Principle 3: The Energy-Movement Invariant
Invariant: Moving a 32-bit value from DRAM can cost roughly 100–1,000\(\times\) more energy than a 32-bit arithmetic operation, depending on operation type and process technology. \[ E_{\text{move}} \gg E_{\text{compute}} \]

Implication: Data locality is the primary driver of efficiency for memory-bound workloads. Optimization strategies should prioritize kernel fusion (keeping data in registers) and quantization (reducing data size) when movement dominates, while reducing raw operation counts and improving arithmetic kernels remain central for compute-bound workloads.

Even with perfect data locality and optimal bottleneck targeting, a final constraint limits how much speedup any optimization can deliver.

Principle 4: Amdahl's Law
Invariant: The maximum speedup of a system is limited by the fraction of the workload that cannot be accelerated (Amdahl 1967). \[ \text{Speedup} = \frac{1}{(1-p) + \frac{p}{s}} \] where \(p\) is the parallelizable fraction and \(s\) is the speedup of that fraction.

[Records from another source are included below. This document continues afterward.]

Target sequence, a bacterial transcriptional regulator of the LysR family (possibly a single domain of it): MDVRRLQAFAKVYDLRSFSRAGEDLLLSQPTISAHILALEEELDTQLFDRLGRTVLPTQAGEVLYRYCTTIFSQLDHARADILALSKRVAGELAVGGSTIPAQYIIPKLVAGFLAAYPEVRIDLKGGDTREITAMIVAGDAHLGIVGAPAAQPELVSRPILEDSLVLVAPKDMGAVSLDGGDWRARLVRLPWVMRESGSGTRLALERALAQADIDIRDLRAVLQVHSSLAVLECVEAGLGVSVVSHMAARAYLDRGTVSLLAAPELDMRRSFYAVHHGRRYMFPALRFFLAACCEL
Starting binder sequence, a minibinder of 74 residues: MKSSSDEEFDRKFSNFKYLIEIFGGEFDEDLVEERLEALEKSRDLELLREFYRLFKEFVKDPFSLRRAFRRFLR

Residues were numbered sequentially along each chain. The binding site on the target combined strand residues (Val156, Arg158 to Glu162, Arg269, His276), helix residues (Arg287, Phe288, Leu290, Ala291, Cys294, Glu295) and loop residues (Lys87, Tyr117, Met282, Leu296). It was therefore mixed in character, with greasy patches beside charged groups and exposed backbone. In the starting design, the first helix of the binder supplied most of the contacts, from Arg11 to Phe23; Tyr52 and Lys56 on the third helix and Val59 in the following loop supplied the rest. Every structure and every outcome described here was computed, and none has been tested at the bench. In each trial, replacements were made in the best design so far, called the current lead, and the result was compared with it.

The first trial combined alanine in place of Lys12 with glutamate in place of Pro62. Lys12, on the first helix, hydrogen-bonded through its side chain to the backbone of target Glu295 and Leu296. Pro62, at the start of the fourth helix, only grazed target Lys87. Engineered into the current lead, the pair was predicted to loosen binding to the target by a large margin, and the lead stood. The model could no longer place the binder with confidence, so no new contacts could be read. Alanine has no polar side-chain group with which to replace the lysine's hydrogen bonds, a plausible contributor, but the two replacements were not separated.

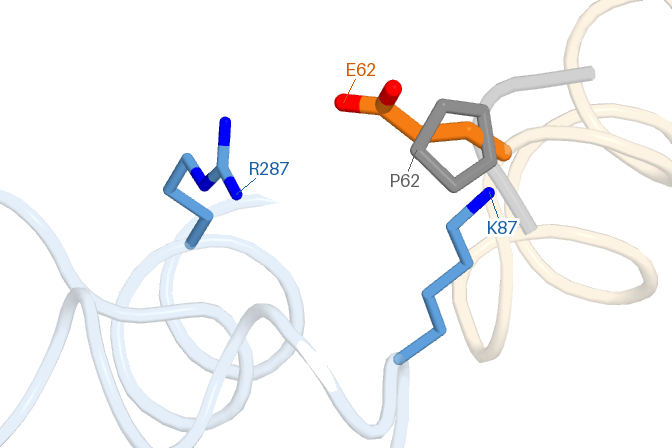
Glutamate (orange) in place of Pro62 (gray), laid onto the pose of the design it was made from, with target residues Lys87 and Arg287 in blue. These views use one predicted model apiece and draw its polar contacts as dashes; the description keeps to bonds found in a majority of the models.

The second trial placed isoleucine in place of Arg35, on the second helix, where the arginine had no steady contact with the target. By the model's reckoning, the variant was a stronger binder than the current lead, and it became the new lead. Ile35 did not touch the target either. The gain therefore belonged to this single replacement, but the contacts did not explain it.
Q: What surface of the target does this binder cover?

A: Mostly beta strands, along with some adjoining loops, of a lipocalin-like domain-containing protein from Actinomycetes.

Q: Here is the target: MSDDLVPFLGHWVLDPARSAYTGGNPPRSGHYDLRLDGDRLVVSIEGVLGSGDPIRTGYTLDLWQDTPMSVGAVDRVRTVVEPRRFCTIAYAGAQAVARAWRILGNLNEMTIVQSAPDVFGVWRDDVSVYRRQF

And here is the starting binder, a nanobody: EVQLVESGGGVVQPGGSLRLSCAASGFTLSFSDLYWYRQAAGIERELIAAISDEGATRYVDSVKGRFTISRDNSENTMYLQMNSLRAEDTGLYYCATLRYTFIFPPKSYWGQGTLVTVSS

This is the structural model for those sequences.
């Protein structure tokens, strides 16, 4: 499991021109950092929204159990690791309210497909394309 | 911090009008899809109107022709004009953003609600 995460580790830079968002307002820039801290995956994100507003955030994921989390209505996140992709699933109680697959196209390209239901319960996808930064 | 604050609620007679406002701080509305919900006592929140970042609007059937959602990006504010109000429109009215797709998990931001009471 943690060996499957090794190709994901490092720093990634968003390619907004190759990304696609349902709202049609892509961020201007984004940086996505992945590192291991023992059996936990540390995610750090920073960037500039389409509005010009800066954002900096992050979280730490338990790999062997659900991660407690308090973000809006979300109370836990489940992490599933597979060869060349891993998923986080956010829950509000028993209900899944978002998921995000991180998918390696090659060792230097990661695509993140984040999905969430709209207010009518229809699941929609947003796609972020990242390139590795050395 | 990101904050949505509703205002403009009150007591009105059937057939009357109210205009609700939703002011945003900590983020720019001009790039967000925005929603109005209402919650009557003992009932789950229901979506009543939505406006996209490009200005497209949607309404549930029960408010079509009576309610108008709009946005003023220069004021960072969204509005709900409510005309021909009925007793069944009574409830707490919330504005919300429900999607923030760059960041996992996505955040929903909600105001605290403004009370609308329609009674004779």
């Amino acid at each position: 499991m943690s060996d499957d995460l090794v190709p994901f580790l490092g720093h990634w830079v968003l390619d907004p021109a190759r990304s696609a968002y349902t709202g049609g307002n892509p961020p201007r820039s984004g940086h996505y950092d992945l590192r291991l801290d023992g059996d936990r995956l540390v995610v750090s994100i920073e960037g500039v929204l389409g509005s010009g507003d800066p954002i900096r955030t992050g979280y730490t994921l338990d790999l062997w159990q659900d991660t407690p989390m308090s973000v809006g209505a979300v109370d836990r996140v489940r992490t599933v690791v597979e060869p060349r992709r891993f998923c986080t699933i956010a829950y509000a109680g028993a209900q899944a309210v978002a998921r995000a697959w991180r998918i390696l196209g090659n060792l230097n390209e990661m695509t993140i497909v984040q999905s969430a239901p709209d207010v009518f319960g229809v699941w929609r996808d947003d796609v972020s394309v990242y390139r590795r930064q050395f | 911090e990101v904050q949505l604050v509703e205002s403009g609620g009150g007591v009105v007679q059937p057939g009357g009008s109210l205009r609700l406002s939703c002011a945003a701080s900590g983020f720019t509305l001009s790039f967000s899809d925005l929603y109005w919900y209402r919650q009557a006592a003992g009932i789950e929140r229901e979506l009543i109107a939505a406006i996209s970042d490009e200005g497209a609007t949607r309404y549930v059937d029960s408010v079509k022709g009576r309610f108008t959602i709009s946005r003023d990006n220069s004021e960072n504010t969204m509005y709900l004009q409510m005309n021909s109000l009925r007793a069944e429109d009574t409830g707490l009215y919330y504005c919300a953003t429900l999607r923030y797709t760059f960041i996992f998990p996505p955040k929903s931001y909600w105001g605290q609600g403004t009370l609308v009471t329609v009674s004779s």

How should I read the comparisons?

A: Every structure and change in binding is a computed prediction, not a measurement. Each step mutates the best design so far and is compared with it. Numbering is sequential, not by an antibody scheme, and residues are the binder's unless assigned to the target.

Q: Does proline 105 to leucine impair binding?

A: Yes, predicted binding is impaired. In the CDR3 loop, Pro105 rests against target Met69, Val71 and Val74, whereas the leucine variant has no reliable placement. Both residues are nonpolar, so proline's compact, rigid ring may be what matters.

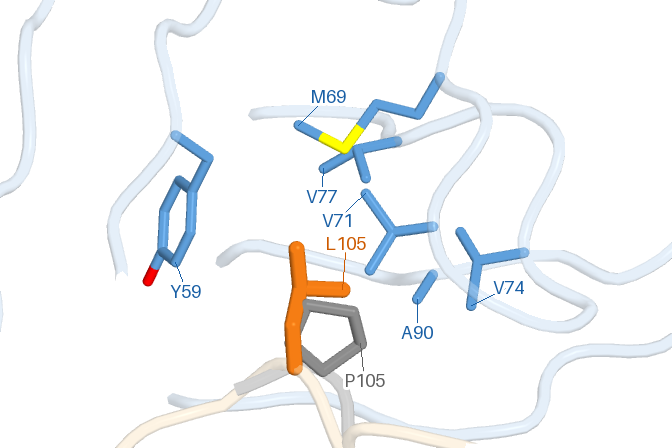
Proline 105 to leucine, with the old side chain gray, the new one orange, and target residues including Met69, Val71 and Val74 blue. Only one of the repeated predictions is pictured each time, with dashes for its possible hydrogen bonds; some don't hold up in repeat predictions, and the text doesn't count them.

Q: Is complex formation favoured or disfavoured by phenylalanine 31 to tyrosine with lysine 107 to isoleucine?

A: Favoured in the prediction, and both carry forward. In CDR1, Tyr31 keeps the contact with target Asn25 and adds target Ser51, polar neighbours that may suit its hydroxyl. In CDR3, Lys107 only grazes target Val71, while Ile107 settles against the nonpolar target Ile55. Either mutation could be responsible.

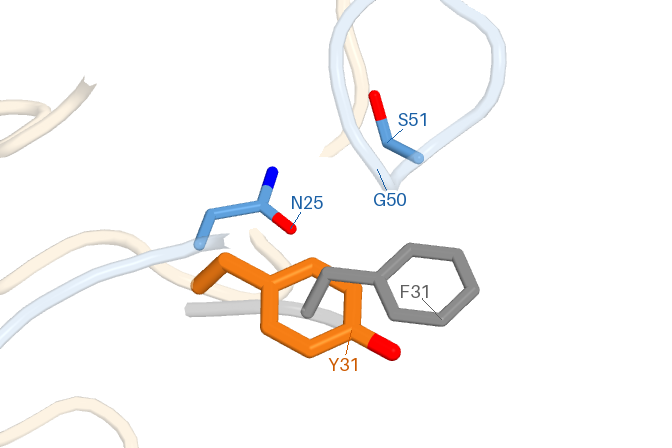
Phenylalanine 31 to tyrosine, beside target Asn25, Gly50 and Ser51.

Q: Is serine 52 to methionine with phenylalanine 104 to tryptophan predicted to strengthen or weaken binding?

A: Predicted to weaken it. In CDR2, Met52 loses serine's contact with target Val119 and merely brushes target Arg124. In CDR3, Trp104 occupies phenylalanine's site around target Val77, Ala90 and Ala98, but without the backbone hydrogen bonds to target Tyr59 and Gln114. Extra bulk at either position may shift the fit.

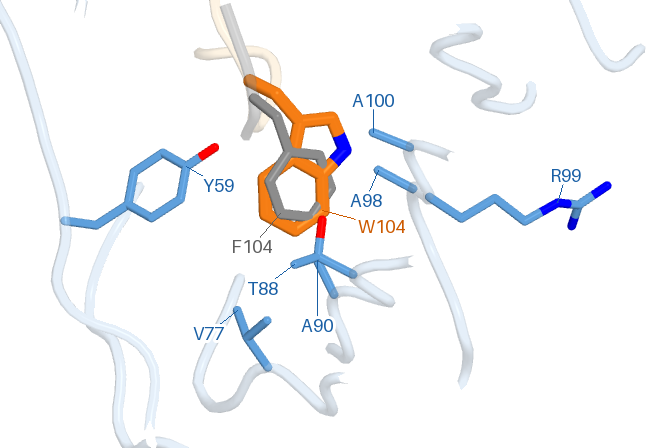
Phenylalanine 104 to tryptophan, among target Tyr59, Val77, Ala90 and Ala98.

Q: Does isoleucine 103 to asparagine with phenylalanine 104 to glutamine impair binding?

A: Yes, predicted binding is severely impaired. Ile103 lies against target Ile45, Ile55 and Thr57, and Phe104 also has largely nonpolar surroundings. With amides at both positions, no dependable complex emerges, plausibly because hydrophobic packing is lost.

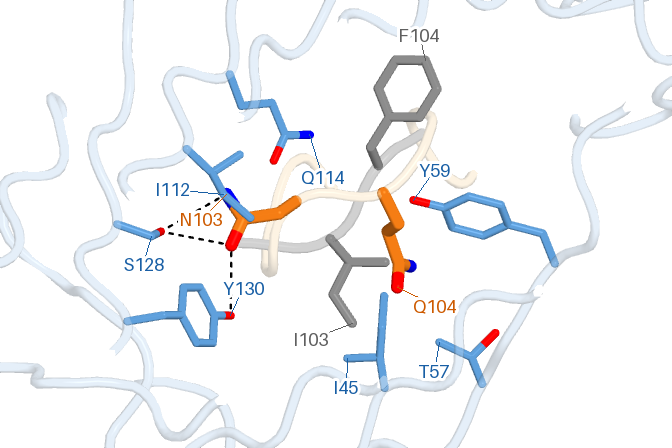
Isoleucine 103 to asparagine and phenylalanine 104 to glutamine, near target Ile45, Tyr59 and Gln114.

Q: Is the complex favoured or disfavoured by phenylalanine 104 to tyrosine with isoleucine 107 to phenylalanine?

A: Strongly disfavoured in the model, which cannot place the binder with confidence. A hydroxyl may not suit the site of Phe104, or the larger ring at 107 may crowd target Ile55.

Implication: If 95 percent of a model runs 100\(\times\) faster on a GPU, the total system speedup is capped at ~16.8\(\times\). This explains why data loading and preprocessing often become the ultimate bottlenecks in highly optimized systems.

Amdahl, Gene M. 1967. “Validity of the Single Processor Approach to Achieving Large Scale Computing Capabilities.” Proceedings of the April 18-20, 1967, Spring Joint Computer Conference on - AFIPS ’67 (Spring), AFIPS ’67 (spring), 483–85. https://doi.org/10.1145/1465482.1465560.

Part III applies these principles systematically through the D·A·M taxonomy—Data, Algorithm, Machine—asking first whether the work is necessary, then whether it can be simplified, and finally how to do it faster (see The D·A·M Taxonomy for the full diagnostic framework).